На этом бредовый, похожий на правду сон прекратился, но до утра поспать не удалось. Где-то в два ночи в дверь постучали, негромко, но настойчиво. Приволокся Дергунов. Был он уныл, шмыгал носом и бегал глазами.

— Рассказывай, — велел Черемушкин, надевая домашние портки. Теперь уже не поваляешься.

— Я раб твой, — заявил Дергунов, бухаясь перед ним на колени. — Ни работать, ни спать не могу, всё мысль гложет, как бы Василию услужить. Как гвоздь в голову вбили.

— Э-э, брат, — сказал Черемушкин, поднимая его. — Эк тебя на объекте-то пообломало. Где же ты весь день шлялся? Никак не мог дозвониться. Чай, кофе, что будешь?

— Чай, пожалуй, — ответил Дергунов, усаживаясь за стол, — Я тебе отвечу так, о Василий. Утром я шлялся на работу, но там всё муторно, начальник требует отчет, а я не могу. Хочу написать по порядку, как было: про толпу, про Иеремию, про Берца, и никак. Разучился. Вот так вот элементарно разучился писать, — он взъерошил волосы и угрожающе засопел. — Ну куда это, нафиг, годится, что в банальной командировке напрочь теряешь свои профессиональные навыки?

— В результате ты начальника послал, — сказал Черемушкин, включая электрический чайник.

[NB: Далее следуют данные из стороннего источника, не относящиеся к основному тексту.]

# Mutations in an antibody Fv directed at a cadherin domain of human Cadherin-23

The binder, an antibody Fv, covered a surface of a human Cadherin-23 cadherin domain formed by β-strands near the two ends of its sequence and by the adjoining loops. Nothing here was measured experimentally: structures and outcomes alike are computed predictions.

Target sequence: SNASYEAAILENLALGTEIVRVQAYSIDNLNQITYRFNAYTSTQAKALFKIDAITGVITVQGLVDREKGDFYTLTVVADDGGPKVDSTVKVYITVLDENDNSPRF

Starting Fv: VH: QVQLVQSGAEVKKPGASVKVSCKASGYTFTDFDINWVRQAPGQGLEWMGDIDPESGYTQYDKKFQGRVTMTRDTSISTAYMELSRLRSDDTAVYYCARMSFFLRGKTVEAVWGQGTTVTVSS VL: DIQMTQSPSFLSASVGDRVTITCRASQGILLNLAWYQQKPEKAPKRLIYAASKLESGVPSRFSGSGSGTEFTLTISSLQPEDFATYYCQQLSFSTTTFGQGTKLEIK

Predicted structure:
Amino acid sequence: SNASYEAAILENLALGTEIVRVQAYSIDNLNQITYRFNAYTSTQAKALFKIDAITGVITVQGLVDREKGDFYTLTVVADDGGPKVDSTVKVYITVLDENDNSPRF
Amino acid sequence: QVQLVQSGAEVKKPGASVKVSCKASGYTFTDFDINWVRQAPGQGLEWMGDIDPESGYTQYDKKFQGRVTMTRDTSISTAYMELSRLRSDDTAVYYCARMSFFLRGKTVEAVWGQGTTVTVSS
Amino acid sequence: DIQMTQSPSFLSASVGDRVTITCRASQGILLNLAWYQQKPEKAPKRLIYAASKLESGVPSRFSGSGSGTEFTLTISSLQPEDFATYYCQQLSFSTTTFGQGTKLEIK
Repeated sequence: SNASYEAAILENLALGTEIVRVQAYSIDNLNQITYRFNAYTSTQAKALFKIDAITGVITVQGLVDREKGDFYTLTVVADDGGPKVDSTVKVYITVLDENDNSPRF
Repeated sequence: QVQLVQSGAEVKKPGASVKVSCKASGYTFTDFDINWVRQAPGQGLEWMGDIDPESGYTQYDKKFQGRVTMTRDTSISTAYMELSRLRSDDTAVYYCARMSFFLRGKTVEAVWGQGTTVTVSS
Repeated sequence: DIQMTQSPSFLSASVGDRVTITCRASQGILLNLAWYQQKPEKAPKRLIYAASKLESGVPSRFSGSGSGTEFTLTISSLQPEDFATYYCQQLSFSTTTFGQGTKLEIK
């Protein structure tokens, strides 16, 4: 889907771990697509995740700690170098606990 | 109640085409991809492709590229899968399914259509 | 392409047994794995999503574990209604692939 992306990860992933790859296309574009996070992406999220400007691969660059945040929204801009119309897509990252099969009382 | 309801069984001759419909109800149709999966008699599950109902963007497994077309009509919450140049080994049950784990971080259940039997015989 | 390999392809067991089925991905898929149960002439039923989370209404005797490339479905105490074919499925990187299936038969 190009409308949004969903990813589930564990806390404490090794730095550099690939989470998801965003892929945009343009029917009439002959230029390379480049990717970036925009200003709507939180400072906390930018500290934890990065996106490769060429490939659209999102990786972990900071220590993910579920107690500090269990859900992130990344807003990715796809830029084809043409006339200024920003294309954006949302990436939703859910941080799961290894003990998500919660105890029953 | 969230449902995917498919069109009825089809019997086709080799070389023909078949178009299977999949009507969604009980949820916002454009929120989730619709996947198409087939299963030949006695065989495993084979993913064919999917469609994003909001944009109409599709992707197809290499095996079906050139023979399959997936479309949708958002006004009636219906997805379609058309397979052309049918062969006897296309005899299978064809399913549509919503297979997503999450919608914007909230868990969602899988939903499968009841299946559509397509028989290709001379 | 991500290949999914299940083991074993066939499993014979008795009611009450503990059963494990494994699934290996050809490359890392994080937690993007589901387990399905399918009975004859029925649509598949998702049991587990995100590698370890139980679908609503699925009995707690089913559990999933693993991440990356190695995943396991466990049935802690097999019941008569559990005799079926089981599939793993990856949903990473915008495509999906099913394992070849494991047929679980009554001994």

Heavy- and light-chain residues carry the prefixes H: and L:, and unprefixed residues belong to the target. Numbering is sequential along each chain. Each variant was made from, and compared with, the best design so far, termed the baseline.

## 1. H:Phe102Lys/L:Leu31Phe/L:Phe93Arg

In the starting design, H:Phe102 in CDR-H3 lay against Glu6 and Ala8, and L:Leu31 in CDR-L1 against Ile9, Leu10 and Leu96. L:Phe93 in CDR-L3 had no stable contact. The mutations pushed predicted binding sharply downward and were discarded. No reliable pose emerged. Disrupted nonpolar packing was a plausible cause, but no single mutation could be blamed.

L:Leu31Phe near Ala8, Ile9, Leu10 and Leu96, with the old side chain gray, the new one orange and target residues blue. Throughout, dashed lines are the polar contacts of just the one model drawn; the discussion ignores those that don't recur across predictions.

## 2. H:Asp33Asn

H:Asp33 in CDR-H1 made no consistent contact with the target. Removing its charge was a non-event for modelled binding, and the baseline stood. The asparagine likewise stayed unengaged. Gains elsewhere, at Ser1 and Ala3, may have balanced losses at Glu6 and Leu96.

— Естественно, — ответил Дергунов. — Чтобы не орал.

— Ты мне лучше вот что объясни, — сказал Черемушкин. — Как ты ночью из Знаменки попал в Тамбов? И каким образом проскользнул мимо тети Симы на вахте? И чем открыл входную дверь? А, Лёш?

Подсел к столу, подпер кулаком щеку и воззрился на Дергунова.